**TASK TO COMPLETE:** Produce a word-for-word copy of the data that follows, excluding images.

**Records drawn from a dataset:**
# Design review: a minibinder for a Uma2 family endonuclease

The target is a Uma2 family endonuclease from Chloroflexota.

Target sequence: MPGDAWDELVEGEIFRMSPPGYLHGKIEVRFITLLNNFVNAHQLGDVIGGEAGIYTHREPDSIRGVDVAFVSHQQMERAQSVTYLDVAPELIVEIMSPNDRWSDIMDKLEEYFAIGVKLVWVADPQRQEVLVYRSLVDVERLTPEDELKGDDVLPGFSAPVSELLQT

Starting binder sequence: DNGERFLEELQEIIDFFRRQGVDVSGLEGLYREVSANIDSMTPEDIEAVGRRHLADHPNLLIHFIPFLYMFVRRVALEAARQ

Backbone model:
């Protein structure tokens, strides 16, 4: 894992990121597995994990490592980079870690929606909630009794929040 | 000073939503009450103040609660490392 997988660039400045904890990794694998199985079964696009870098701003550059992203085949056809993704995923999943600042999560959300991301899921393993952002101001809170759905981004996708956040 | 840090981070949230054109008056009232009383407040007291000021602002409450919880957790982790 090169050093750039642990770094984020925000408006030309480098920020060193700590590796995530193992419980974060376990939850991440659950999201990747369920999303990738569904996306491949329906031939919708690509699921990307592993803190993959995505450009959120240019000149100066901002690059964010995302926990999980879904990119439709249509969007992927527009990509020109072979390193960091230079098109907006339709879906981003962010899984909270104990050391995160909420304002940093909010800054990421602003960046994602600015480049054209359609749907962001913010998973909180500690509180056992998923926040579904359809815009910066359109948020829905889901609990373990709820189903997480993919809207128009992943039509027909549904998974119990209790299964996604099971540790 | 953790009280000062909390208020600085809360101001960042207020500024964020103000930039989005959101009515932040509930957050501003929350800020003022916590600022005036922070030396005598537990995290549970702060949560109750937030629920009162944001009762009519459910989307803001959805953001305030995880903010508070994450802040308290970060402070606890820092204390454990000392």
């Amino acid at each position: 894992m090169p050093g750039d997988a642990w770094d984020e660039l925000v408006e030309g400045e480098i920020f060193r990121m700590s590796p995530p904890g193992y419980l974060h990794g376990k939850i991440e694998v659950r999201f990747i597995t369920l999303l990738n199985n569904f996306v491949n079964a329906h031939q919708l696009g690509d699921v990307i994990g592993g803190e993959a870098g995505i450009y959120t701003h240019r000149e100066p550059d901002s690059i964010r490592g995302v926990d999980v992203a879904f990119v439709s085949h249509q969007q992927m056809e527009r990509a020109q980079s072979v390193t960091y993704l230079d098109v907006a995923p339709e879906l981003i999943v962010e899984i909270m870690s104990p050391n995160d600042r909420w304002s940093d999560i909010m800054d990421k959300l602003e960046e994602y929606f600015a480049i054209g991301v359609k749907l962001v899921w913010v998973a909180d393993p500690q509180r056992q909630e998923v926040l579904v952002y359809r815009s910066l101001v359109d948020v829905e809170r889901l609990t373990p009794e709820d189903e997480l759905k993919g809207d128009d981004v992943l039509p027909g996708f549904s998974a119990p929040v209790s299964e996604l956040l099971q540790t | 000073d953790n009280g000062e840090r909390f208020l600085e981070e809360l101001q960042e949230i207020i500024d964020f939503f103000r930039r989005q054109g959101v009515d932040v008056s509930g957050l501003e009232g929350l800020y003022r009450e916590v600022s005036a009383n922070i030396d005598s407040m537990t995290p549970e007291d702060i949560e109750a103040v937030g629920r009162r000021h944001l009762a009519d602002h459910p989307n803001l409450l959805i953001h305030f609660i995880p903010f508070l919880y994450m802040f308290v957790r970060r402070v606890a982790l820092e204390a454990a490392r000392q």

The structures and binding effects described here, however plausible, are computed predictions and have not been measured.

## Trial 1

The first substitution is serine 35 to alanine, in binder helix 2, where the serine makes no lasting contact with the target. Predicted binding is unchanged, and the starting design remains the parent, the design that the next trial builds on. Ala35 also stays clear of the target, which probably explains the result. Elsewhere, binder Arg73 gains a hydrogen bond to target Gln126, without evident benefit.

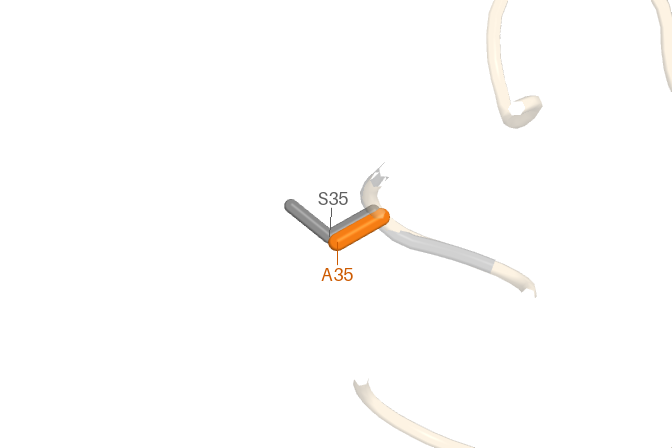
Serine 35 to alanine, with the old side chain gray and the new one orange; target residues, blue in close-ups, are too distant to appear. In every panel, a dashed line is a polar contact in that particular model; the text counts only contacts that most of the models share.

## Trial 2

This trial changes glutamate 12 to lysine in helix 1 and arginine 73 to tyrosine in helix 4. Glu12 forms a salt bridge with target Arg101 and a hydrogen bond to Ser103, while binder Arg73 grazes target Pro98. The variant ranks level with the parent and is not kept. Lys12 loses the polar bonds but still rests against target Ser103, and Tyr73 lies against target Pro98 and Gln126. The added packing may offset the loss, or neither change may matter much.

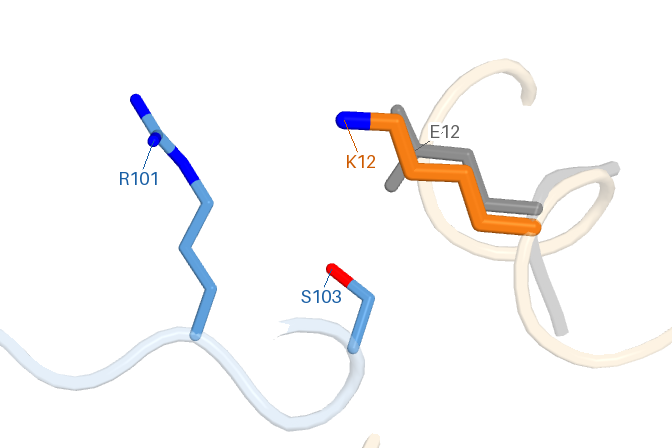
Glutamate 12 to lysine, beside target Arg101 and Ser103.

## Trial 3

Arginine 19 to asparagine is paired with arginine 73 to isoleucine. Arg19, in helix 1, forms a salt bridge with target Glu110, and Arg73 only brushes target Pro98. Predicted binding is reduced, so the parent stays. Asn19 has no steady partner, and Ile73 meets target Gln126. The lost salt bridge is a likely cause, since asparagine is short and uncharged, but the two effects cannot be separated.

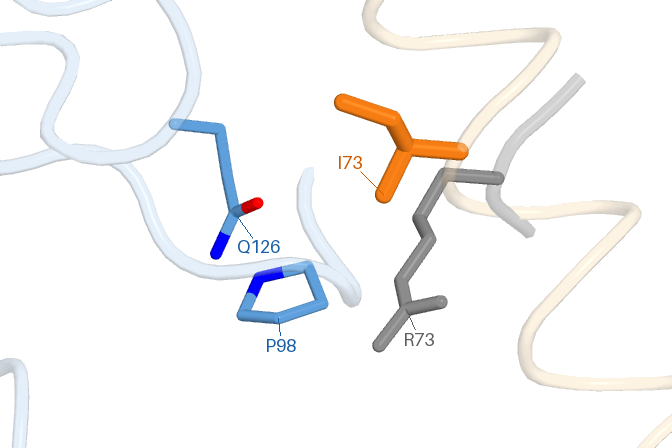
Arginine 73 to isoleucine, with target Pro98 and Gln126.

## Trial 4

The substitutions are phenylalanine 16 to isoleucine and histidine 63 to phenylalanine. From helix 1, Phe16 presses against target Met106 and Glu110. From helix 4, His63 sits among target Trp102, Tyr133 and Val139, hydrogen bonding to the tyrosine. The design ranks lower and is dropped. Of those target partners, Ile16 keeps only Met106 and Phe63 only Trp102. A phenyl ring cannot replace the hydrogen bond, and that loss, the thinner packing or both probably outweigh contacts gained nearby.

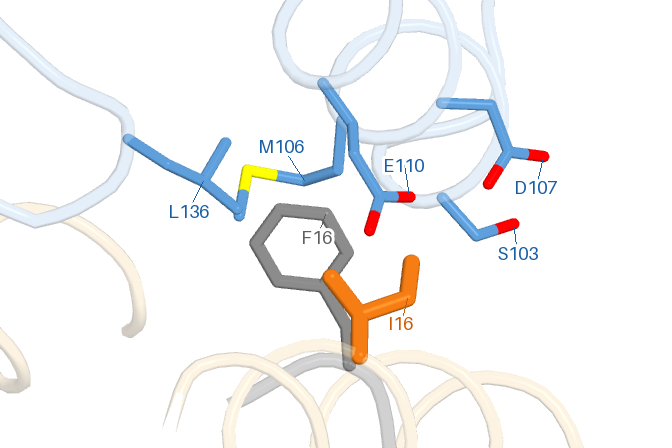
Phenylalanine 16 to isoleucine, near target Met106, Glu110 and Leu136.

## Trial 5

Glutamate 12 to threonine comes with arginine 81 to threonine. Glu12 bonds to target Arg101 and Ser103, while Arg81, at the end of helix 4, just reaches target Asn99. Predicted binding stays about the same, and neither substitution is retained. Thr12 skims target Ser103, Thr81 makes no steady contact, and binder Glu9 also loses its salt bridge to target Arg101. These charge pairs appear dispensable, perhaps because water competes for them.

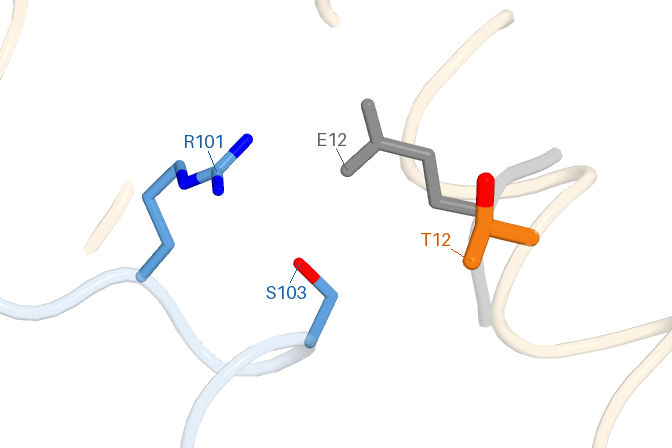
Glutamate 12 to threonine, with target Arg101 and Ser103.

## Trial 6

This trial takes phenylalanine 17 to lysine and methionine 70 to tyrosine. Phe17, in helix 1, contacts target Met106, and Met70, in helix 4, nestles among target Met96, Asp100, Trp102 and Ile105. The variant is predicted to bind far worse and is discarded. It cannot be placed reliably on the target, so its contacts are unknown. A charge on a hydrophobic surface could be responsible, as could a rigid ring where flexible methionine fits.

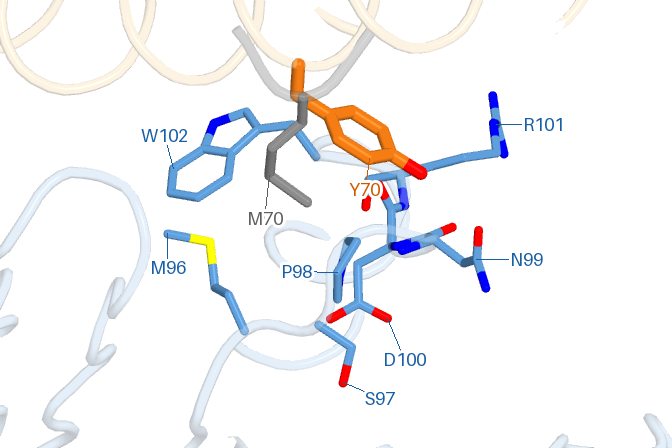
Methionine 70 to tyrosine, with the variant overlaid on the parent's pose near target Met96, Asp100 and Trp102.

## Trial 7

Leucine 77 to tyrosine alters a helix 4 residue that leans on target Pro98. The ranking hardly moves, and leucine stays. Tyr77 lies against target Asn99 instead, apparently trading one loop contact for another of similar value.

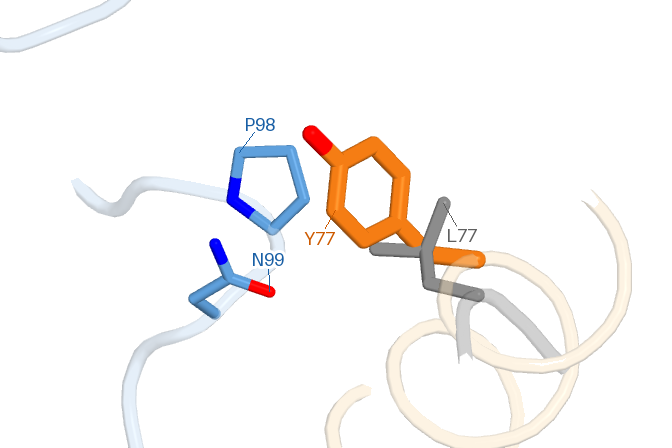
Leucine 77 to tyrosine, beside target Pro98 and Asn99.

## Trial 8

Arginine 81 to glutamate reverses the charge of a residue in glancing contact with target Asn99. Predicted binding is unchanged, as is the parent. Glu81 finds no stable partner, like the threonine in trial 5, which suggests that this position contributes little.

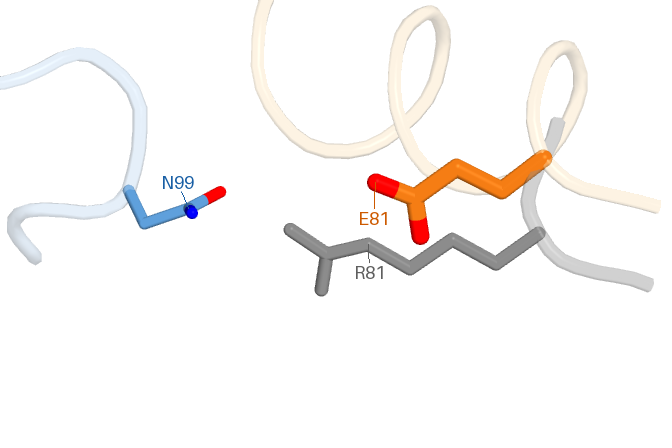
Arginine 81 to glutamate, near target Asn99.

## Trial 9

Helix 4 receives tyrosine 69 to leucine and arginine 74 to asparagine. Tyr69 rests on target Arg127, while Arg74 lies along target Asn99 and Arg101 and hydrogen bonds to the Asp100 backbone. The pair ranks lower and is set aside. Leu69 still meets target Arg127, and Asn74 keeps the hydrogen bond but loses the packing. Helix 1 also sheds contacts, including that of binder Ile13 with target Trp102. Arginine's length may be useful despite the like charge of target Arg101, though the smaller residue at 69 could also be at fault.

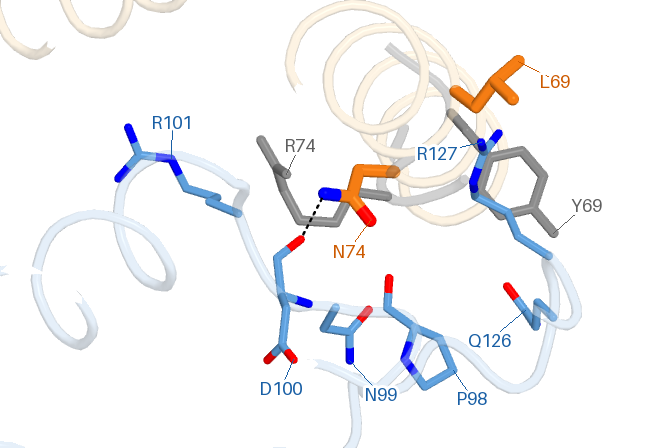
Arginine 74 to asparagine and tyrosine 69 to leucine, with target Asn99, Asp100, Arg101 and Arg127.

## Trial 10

**EXERCISE RESULT:**
# Design review: a minibinder for a Uma2 family endonuclease

The target is a Uma2 family endonuclease from Chloroflexota.

Target sequence: MPGDAWDELVEGEIFRMSPPGYLHGKIEVRFITLLNNFVNAHQLGDVIGGEAGIYTHREPDSIRGVDVAFVSHQQMERAQSVTYLDVAPELIVEIMSPNDRWSDIMDKLEEYFAIGVKLVWVADPQRQEVLVYRSLVDVERLTPEDELKGDDVLPGFSAPVSELLQT

Starting binder sequence: DNGERFLEELQEIIDFFRRQGVDVSGLEGLYREVSANIDSMTPEDIEAVGRRHLADHPNLLIHFIPFLYMFVRRVALEAARQ

Backbone model:
């Protein structure tokens, strides 16, 4: 894992990121597995994990490592980079870690929606909630009794929040 | 000073939503009450103040609660490392 997988660039400045904890990794694998199985079964696009870098701003550059992203085949056809993704995923999943600042999560959300991301899921393993952002101001809170759905981004996708956040 | 840090981070949230054109008056009232009383407040007291000021602002409450919880957790982790 090169050093750039642990770094984020925000408006030309480098920020060193700590590796995530193992419980974060376990939850991440659950999201990747369920999303990738569904996306491949329906031939919708690509699921990307592993803190993959995505450009959120240019000149100066901002690059964010995302926990999980879904990119439709249509969007992927527009990509020109072979390193960091230079098109907006339709879906981003962010899984909270104990050391995160909420304002940093909010800054990421602003960046994602600015480049054209359609749907962001913010998973909180500690509180056992998923926040579904359809815009910066359109948020829905889901609990373990709820189903997480993919809207128009992943039509027909549904998974119990209790299964996604099971540790 | 953790009280000062909390208020600085809360101001960042207020500024964020103000930039989005959101009515932040509930957050501003929350800020003022916590600022005036922070030396005598537990995290549970702060949560109750937030629920009162944001009762009519459910989307803001959805953001305030995880903010508070994450802040308290970060402070606890820092204390454990000392």
């Amino acid at each position: 894992m090169p050093g750039d997988a642990w770094d984020e660039l925000v408006e030309g400045e480098i920020f060193r990121m700590s590796p995530p904890g193992y419980l974060h990794g376990k939850i991440e694998v659950r999201f990747i597995t369920l999303l990738n199985n569904f996306v491949n079964a329906h031939q919708l696009g690509d699921v990307i994990g592993g803190e993959a870098g995505i450009y959120t701003h240019r000149e100066p550059d901002s690059i964010r490592g995302v926990d999980v992203a879904f990119v439709s085949h249509q969007q992927m056809e527009r990509a020109q980079s072979v390193t960091y993704l230079d098109v907006a995923p339709e879906l981003i999943v962010e899984i909270m870690s104990p050391n995160d600042r909420w304002s940093d999560i909010m800054d990421k959300l602003e960046e994602y929606f600015a480049i054209g991301v359609k749907l962001v899921w913010v998973a909180d393993p500690q509180r056992q909630e998923v926040l579904v952002y359809r815009s910066l101001v359109d948020v829905e809170r889901l609990t373990p009794e709820d189903e997480l759905k993919g809207d128009d981004v992943l039509p027909g996708f549904s998974a119990p929040v209790s299964e996604l956040l099971q540790t | 000073d953790n009280g000062e840090r909390f208020l600085e981070e809360l101001q960042e949230i207020i500024d964020f939503f103000r930039r989005q054109g959101v009515d932040v008056s509930g957050l501003e009232g929350l800020y003022r009450e916590v600022s005036a009383n922070i030396d005598s407040m537990t995290p549970e007291d702060i949560e109750a103040v937030g629920r009162r000021h944001l009762a009519d602002h459910p989307n803001l409450l959805i953001h305030f609660i995880p903010f508070l919880y994450m802040f308290v957790r970060r402070v606890a982790l820092e204390a454990a490392r000392q």

The structures and binding effects described here, however plausible, are computed predictions and have not been measured.

## Trial 1

The first substitution is serine 35 to alanine, in binder helix 2, where the serine makes no lasting contact with the target. Predicted binding is unchanged, and the starting design remains the parent, the design that the next trial builds on. Ala35 also stays clear of the target, which probably explains the result. Elsewhere, binder Arg73 gains a hydrogen bond to target Gln126, without evident benefit.

Serine 35 to alanine, with the old side chain gray and the new one orange; target residues, blue in close-ups, are too distant to appear. In every panel, a dashed line is a polar contact in that particular model; the text counts only contacts that most of the models share.

## Trial 2

This trial changes glutamate 12 to lysine in helix 1 and arginine 73 to tyrosine in helix 4. Glu12 forms a salt bridge with target Arg101 and a hydrogen bond to Ser103, while binder Arg73 grazes target Pro98. The variant ranks level with the parent and is not kept. Lys12 loses the polar bonds but still rests against target Ser103, and Tyr73 lies against target Pro98 and Gln126. The added packing may offset the loss, or neither change may matter much.

Glutamate 12 to lysine, beside target Arg101 and Ser103.

## Trial 3

Arginine 19 to asparagine is paired with arginine 73 to isoleucine. Arg19, in helix 1, forms a salt bridge with target Glu110, and Arg73 only brushes target Pro98. Predicted binding is reduced, so the parent stays. Asn19 has no steady partner, and Ile73 meets target Gln126. The lost salt bridge is a likely cause, since asparagine is short and uncharged, but the two effects cannot be separated.

Arginine 73 to isoleucine, with target Pro98 and Gln126.

## Trial 4

The substitutions are phenylalanine 16 to isoleucine and histidine 63 to phenylalanine. From helix 1, Phe16 presses against target Met106 and Glu110. From helix 4, His63 sits among target Trp102, Tyr133 and Val139, hydrogen bonding to the tyrosine. The design ranks lower and is dropped. Of those target partners, Ile16 keeps only Met106 and Phe63 only Trp102. A phenyl ring cannot replace the hydrogen bond, and that loss, the thinner packing or both probably outweigh contacts gained nearby.

Phenylalanine 16 to isoleucine, near target Met106, Glu110 and Leu136.

## Trial 5

Glutamate 12 to threonine comes with arginine 81 to threonine. Glu12 bonds to target Arg101 and Ser103, while Arg81, at the end of helix 4, just reaches target Asn99. Predicted binding stays about the same, and neither substitution is retained. Thr12 skims target Ser103, Thr81 makes no steady contact, and binder Glu9 also loses its salt bridge to target Arg101. These charge pairs appear dispensable, perhaps because water competes for them.

Glutamate 12 to threonine, with target Arg101 and Ser103.

## Trial 6

This trial takes phenylalanine 17 to lysine and methionine 70 to tyrosine. Phe17, in helix 1, contacts target Met106, and Met70, in helix 4, nestles among target Met96, Asp100, Trp102 and Ile105. The variant is predicted to bind far worse and is discarded. It cannot be placed reliably on the target, so its contacts are unknown. A charge on a hydrophobic surface could be responsible, as could a rigid ring where flexible methionine fits.

Methionine 70 to tyrosine, with the variant overlaid on the parent's pose near target Met96, Asp100 and Trp102.

## Trial 7

Leucine 77 to tyrosine alters a helix 4 residue that leans on target Pro98. The ranking hardly moves, and leucine stays. Tyr77 lies against target Asn99 instead, apparently trading one loop contact for another of similar value.

Leucine 77 to tyrosine, beside target Pro98 and Asn99.

## Trial 8

Arginine 81 to glutamate reverses the charge of a residue in glancing contact with target Asn99. Predicted binding is unchanged, as is the parent. Glu81 finds no stable partner, like the threonine in trial 5, which suggests that this position contributes little.

Arginine 81 to glutamate, near target Asn99.

## Trial 9

Helix 4 receives tyrosine 69 to leucine and arginine 74 to asparagine. Tyr69 rests on target Arg127, while Arg74 lies along target Asn99 and Arg101 and hydrogen bonds to the Asp100 backbone. The pair ranks lower and is set aside. Leu69 still meets target Arg127, and Asn74 keeps the hydrogen bond but loses the packing. Helix 1 also sheds contacts, including that of binder Ile13 with target Trp102. Arginine's length may be useful despite the like charge of target Arg101, though the smaller residue at 69 could also be at fault.

Arginine 74 to asparagine and tyrosine 69 to leucine, with target Asn99, Asp100, Arg101 and Arg127.

## Trial 10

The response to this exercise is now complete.